Copy nothing from the entries below except the lines from the one containing "# Reshaping a" through the one containing "A model of the", and copy those exactly.

********

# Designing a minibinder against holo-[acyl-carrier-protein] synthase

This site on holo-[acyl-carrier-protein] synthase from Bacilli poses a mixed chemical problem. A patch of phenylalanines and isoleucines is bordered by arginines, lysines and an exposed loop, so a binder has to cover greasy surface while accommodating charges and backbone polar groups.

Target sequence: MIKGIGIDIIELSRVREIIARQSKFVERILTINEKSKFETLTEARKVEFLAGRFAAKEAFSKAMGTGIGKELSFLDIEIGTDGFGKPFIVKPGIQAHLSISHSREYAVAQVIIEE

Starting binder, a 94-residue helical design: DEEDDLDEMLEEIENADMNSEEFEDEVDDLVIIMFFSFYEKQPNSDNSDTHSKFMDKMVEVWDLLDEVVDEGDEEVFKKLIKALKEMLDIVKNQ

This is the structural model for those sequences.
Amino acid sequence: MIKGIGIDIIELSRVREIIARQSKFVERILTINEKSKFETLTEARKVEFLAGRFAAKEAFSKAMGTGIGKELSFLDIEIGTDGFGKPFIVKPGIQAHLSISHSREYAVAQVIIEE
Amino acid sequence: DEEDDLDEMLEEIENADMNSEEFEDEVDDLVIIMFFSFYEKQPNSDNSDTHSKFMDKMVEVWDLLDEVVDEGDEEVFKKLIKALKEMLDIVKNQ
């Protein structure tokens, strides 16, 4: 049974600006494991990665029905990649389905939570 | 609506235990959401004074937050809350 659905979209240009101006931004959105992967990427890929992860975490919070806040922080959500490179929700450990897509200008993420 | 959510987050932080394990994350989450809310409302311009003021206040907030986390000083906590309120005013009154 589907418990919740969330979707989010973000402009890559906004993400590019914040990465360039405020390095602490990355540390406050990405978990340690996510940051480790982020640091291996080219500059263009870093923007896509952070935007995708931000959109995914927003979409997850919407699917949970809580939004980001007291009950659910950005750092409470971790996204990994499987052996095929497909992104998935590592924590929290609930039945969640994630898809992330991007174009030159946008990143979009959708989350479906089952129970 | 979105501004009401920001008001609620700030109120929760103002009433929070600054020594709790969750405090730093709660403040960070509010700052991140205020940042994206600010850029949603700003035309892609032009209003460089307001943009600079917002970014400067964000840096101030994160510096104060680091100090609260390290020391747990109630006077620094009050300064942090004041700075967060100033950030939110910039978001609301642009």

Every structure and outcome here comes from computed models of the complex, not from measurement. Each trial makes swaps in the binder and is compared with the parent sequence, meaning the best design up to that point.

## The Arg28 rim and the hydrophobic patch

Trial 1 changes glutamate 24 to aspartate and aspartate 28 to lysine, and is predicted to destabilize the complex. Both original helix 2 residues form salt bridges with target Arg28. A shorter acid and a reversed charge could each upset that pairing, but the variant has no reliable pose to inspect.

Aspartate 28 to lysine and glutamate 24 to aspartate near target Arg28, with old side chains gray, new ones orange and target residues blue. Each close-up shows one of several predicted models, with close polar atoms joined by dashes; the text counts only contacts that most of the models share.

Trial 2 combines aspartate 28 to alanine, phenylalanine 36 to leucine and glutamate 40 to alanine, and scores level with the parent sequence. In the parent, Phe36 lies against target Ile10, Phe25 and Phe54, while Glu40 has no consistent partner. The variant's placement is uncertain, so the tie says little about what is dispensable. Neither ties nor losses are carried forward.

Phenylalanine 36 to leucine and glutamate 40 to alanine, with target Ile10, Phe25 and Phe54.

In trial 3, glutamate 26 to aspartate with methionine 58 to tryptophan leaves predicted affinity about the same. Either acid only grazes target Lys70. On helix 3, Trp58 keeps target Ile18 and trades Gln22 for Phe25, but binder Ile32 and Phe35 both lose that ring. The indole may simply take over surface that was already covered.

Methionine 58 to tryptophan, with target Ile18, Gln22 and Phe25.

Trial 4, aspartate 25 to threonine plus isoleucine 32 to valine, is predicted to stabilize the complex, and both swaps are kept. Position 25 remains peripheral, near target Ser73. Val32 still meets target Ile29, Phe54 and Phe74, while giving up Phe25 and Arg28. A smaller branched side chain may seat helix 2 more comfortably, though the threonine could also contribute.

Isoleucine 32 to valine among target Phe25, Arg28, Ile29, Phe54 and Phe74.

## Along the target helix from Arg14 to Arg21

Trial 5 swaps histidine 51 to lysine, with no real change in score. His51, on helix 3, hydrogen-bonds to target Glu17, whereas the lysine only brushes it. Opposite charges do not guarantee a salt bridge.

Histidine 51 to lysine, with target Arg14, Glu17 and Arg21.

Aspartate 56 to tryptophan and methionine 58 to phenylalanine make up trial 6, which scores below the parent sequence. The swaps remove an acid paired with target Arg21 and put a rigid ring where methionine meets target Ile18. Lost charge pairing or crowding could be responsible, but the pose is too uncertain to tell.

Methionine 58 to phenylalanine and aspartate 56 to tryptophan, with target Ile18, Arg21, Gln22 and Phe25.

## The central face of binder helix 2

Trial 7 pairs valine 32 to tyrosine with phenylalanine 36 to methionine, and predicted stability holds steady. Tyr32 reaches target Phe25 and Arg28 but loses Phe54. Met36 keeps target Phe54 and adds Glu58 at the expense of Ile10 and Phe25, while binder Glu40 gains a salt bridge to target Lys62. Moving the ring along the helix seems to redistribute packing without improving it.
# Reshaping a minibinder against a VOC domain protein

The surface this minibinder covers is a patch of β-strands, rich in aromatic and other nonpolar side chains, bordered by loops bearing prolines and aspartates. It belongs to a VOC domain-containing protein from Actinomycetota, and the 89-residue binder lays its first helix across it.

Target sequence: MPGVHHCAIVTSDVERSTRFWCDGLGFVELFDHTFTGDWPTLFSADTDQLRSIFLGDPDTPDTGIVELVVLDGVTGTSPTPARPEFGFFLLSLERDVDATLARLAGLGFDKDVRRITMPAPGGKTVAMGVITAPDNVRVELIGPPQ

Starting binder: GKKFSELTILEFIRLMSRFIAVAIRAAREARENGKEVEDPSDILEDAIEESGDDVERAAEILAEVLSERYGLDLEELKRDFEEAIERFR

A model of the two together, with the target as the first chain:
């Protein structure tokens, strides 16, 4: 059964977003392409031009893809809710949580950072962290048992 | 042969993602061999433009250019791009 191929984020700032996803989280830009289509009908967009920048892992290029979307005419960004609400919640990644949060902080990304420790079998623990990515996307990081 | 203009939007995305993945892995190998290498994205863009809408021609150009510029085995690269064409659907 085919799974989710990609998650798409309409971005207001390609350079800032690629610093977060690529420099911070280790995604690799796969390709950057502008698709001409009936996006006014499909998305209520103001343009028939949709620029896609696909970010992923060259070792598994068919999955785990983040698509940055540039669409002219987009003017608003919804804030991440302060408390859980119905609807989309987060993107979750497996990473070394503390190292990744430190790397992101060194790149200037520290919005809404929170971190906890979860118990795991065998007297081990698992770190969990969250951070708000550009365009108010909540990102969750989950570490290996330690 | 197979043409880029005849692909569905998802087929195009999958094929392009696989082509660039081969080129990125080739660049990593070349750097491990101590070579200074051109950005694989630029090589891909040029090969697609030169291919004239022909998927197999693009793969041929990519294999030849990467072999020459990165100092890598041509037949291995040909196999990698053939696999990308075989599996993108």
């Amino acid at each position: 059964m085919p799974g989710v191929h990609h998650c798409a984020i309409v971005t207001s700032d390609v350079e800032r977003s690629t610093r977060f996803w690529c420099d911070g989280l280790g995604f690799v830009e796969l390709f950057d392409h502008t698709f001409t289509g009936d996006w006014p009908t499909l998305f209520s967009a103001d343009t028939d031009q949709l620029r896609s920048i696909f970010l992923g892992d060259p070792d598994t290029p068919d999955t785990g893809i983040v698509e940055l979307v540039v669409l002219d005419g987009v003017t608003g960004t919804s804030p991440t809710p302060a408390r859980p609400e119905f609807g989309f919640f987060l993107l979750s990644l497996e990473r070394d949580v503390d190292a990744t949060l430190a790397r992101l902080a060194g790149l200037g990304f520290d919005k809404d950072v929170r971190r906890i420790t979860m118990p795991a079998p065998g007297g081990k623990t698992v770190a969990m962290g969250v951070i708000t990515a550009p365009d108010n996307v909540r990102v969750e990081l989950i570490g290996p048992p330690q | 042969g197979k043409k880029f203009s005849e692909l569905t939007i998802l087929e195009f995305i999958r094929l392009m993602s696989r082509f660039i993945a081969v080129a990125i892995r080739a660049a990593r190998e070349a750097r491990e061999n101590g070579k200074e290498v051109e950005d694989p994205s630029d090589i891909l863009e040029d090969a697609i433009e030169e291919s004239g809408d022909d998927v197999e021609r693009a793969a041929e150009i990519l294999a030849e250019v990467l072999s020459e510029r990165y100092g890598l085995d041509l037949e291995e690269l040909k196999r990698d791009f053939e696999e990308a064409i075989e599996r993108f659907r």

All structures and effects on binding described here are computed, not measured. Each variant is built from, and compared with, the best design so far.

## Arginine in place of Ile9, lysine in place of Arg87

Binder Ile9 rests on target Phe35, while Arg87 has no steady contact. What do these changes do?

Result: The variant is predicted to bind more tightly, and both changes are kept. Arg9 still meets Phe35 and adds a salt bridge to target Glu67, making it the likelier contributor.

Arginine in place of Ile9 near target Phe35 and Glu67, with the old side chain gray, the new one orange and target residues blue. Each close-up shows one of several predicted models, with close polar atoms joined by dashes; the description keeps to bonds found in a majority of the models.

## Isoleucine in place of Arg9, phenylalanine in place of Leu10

********

> _Exercise output_:
# Reshaping a minibinder against a VOC domain protein

The surface this minibinder covers is a patch of β-strands, rich in aromatic and other nonpolar side chains, bordered by loops bearing prolines and aspartates. It belongs to a VOC domain-containing protein from Actinomycetota, and the 89-residue binder lays its first helix across it.

Target sequence: MPGVHHCAIVTSDVERSTRFWCDGLGFVELFDHTFTGDWPTLFSADTDQLRSIFLGDPDTPDTGIVELVVLDGVTGTSPTPARPEFGFFLLSLERDVDATLARLAGLGFDKDVRRITMPAPGGKTVAMGVITAPDNVRVELIGPPQ

Starting binder: GKKFSELTILEFIRLMSRFIAVAIRAAREARENGKEVEDPSDILEDAIEESGDDVERAAEILAEVLSERYGLDLEELKRDFEEAIERFR

A model of the two together, with the target as the first chain:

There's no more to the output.